Is the experience any different? Well, yes and no. The biggest physical change is the presence of the team buses. They act like huge brand statements. They’re not exactly penis substitutes, but they are team substitutes, in the sense that they are supposed to intimidate. Our bus is indestructible. Our bus is an expression of our technological advancement. And the buses have changed the behaviour of the riders. Now they stay on board for as long as possible before the race starts. This is entirely understandable, but not great for fans or journalists.
I wander from team to team, ogling the rows of bikes, watching the mechanics and the soigneurs work.
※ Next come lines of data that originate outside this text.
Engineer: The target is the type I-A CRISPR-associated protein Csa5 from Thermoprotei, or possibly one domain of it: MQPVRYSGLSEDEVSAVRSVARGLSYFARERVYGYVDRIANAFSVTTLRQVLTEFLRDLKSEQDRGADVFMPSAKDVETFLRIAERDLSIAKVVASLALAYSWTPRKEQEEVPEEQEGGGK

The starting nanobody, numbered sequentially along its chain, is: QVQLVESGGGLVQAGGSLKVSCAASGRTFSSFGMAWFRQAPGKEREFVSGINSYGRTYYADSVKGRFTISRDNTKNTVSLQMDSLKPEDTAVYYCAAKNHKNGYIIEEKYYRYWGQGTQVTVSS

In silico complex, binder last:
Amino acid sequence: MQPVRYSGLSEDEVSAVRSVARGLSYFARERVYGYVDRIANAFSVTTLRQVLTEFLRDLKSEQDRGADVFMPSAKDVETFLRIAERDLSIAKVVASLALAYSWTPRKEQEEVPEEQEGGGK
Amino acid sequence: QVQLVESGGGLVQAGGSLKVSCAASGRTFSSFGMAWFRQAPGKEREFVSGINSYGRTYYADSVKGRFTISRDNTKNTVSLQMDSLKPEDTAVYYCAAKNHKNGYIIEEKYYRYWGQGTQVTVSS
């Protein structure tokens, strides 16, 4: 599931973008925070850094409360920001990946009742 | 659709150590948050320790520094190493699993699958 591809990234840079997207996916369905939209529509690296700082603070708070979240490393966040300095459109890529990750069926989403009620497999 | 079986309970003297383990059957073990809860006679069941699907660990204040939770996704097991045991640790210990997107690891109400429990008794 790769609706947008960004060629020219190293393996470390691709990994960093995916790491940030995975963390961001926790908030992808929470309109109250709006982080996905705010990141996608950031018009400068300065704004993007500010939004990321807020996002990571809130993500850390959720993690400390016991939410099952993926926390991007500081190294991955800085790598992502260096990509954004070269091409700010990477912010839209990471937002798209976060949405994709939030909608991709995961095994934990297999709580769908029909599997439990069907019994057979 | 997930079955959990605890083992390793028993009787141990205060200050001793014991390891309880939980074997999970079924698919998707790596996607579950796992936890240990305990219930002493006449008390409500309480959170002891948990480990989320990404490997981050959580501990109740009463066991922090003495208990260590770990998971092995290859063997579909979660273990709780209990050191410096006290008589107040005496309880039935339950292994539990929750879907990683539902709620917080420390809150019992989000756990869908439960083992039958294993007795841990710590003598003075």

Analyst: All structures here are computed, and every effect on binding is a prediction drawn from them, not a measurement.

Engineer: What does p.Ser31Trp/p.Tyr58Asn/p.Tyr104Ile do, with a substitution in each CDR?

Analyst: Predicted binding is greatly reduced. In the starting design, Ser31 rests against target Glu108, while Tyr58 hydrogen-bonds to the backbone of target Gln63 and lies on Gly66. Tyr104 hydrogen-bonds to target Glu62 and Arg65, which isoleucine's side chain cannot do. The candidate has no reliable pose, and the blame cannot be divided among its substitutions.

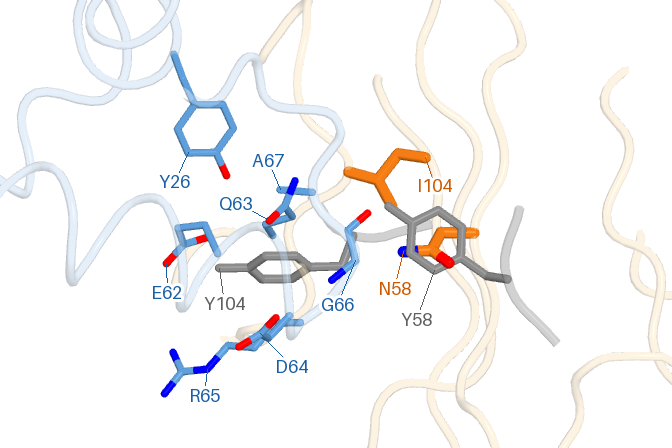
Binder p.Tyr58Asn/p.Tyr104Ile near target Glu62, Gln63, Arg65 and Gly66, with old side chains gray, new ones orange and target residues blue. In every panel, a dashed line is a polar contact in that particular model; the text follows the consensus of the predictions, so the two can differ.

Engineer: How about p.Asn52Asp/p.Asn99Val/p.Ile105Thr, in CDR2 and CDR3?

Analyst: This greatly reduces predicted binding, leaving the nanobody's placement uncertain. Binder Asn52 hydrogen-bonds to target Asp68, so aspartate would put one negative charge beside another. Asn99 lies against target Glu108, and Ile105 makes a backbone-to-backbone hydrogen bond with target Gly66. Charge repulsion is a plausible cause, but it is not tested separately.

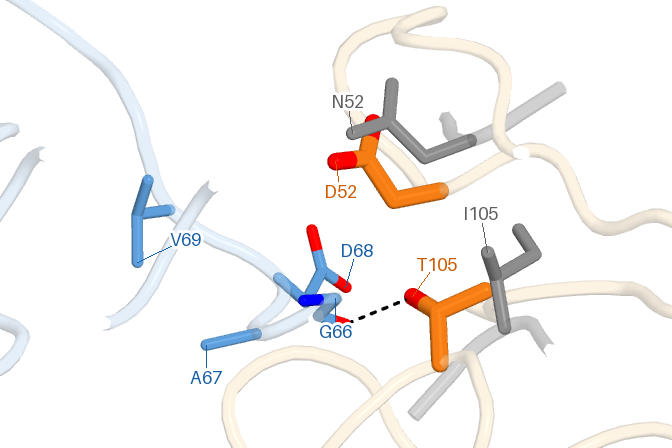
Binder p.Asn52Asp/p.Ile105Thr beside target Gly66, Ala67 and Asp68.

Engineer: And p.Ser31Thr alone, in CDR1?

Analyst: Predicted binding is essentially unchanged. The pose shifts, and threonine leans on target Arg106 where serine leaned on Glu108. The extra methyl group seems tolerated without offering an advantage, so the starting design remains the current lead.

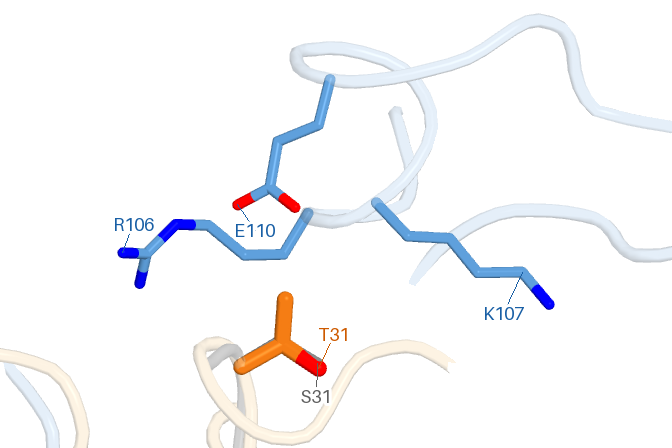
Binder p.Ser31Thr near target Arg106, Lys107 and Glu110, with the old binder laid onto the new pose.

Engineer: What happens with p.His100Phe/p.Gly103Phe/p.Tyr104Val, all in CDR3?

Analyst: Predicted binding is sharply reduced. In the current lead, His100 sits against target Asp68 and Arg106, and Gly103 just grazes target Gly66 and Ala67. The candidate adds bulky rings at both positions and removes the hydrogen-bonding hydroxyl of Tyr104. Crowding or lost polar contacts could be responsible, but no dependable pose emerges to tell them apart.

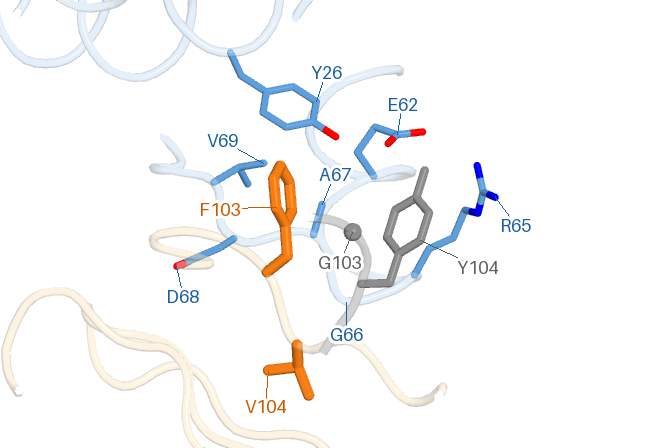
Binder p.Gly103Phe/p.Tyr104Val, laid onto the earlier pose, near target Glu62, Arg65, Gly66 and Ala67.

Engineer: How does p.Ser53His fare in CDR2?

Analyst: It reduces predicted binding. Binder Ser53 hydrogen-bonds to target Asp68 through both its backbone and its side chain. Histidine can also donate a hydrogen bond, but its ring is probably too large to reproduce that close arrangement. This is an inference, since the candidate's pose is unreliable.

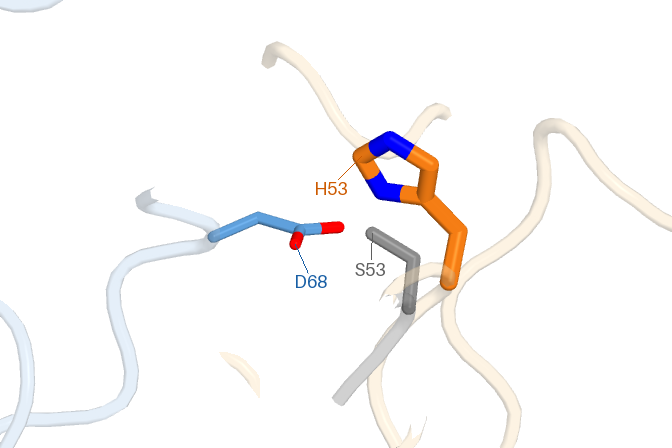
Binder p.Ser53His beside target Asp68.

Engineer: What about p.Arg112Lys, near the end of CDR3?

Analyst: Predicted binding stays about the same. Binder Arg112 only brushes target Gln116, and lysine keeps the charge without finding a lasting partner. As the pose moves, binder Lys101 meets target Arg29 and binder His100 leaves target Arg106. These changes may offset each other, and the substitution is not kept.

With an air of reluctance the riders emerge at the last possible minute, grab their bikes and freewheel down to the signing-on stage. The biggest teams appear last. All the riders are immaculately turned out, as you’d expect. The principal difference between now and 1984 are the accessories. Baseball caps, sunglasses, headphones and mobile phones are all in evidence. Part of the uniform for a modern pro. They help the riders to hide, from the public and from journalists like me. Professional cyclists affect a nonchalance that is quite unsettling until you get used to it.
Nevertheless, as they roll up to the start line, it’s not hard to detect differences in the way they’re feeling. The older riders are relaxed, smiling, shaking hands. The younger riders look tense. Are they nervous? Places on the team for the Tour are up for grabs. A poor performance this week could be career-damaging.
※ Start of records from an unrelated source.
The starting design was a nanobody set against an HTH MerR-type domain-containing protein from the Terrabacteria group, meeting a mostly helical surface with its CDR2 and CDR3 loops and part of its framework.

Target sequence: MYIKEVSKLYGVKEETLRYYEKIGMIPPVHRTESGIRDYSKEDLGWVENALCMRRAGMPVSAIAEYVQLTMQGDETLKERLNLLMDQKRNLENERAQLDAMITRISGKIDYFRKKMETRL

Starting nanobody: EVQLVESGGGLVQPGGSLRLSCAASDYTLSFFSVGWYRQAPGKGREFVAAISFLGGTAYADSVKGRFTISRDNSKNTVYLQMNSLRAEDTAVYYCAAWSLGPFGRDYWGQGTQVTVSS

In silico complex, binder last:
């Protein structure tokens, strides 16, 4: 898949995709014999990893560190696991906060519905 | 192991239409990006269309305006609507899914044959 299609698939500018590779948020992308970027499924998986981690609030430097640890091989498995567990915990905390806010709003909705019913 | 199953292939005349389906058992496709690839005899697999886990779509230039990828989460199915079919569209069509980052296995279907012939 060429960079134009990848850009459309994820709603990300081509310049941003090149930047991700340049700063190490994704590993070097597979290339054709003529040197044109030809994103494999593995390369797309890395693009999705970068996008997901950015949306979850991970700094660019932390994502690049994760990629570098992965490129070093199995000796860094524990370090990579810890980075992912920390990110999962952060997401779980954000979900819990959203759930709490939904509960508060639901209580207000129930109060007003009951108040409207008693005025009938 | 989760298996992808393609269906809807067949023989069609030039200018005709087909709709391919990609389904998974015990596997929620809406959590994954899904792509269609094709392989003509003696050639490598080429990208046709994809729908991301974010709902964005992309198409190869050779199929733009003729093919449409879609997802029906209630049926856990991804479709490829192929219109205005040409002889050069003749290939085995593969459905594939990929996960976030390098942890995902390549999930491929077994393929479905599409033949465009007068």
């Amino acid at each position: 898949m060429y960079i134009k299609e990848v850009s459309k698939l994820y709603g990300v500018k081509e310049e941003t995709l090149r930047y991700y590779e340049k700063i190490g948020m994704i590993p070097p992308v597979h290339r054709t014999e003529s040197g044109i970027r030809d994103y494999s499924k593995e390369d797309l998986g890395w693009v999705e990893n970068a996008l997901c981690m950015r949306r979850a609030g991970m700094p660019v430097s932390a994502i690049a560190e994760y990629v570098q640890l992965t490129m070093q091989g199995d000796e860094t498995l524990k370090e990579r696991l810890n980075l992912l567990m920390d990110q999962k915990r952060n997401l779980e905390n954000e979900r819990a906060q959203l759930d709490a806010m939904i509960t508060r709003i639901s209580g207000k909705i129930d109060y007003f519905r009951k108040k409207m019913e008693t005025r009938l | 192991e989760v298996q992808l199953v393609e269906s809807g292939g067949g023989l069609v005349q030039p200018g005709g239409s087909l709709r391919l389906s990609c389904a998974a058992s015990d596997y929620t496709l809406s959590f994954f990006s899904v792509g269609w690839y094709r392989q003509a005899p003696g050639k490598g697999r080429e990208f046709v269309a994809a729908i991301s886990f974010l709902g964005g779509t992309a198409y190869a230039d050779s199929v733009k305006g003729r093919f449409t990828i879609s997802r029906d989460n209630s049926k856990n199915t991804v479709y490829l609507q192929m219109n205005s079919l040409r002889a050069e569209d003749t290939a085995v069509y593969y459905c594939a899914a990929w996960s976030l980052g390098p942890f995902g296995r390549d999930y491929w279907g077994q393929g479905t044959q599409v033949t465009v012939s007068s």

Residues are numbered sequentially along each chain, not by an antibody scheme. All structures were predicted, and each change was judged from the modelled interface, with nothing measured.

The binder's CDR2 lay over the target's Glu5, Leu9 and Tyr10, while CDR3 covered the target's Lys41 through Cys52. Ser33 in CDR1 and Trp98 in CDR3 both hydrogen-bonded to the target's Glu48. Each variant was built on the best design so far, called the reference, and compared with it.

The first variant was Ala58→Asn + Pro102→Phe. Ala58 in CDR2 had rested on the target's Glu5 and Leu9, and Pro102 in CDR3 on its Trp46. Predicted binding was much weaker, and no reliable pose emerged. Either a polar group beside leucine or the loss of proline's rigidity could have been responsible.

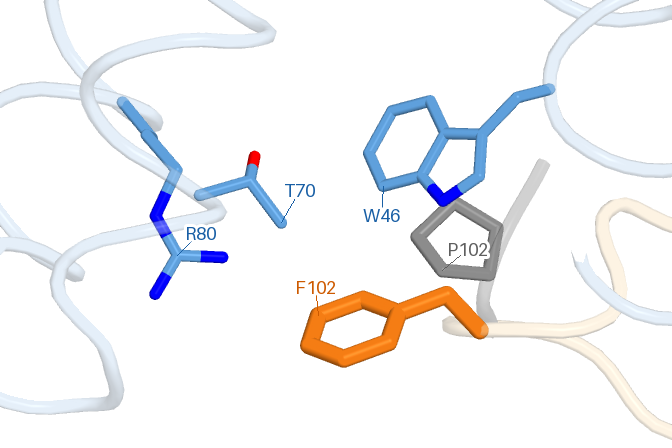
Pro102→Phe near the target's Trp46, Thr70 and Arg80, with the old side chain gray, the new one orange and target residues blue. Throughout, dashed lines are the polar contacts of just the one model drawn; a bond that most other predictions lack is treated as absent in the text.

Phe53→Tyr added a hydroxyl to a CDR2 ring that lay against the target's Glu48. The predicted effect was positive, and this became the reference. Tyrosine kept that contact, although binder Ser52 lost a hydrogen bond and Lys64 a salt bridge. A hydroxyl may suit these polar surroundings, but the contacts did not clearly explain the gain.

Now the child-like excitement has been replaced by something deeper. It’s not awe or admiration I’m feeling. It’s something more like a paternal instinct. I’m old enough to be a father to some of these riders. The youngest rider on the race is Tiesj Benoot, at 21. Nicolas Roche was born in early July 1984, which means that he was getting ready to make an appearance as his father joked with a ten year-old English boy before the start of a Dauphiné stage.
I have two young children, and I think about whether I would want them to become elite athletes. I want to tell these young riders that there is more to life than cycling, that ambitions are simple when you’re young, and failure is complex when you’re old. These years could be the most vivid of their entire lives, and there’s a kind of sadness in that.
Ever since that day in France in 1984, I’ve loved watching bike races. I still feel that same excitement, whilst of course trying to look as nonchalant as possible. Journalists want to look cool too.
Cycling has changed in the intervening years. It’s become more professional, more scientific, more media-savvy. It has discovered its conscience about doping. But the thrill of seeing it up close is unchanged. There’s still the feeling of a summer fête. At the Dauphiné you can talk to your heroes, touch the bikes on the team cars, and send your children over to the team bus to get a free bidon. In July, none of the teams will be this relaxed.
Next June, I think I’ll book a family holiday in the Haute-Savoie. It’s a lovely part of the world. Perhaps we could do a little cycling; these days you can hire carbon fibre tandems with hydraulic disc brakes. My wife and children will love it. I might not tell them there’s a bike race on.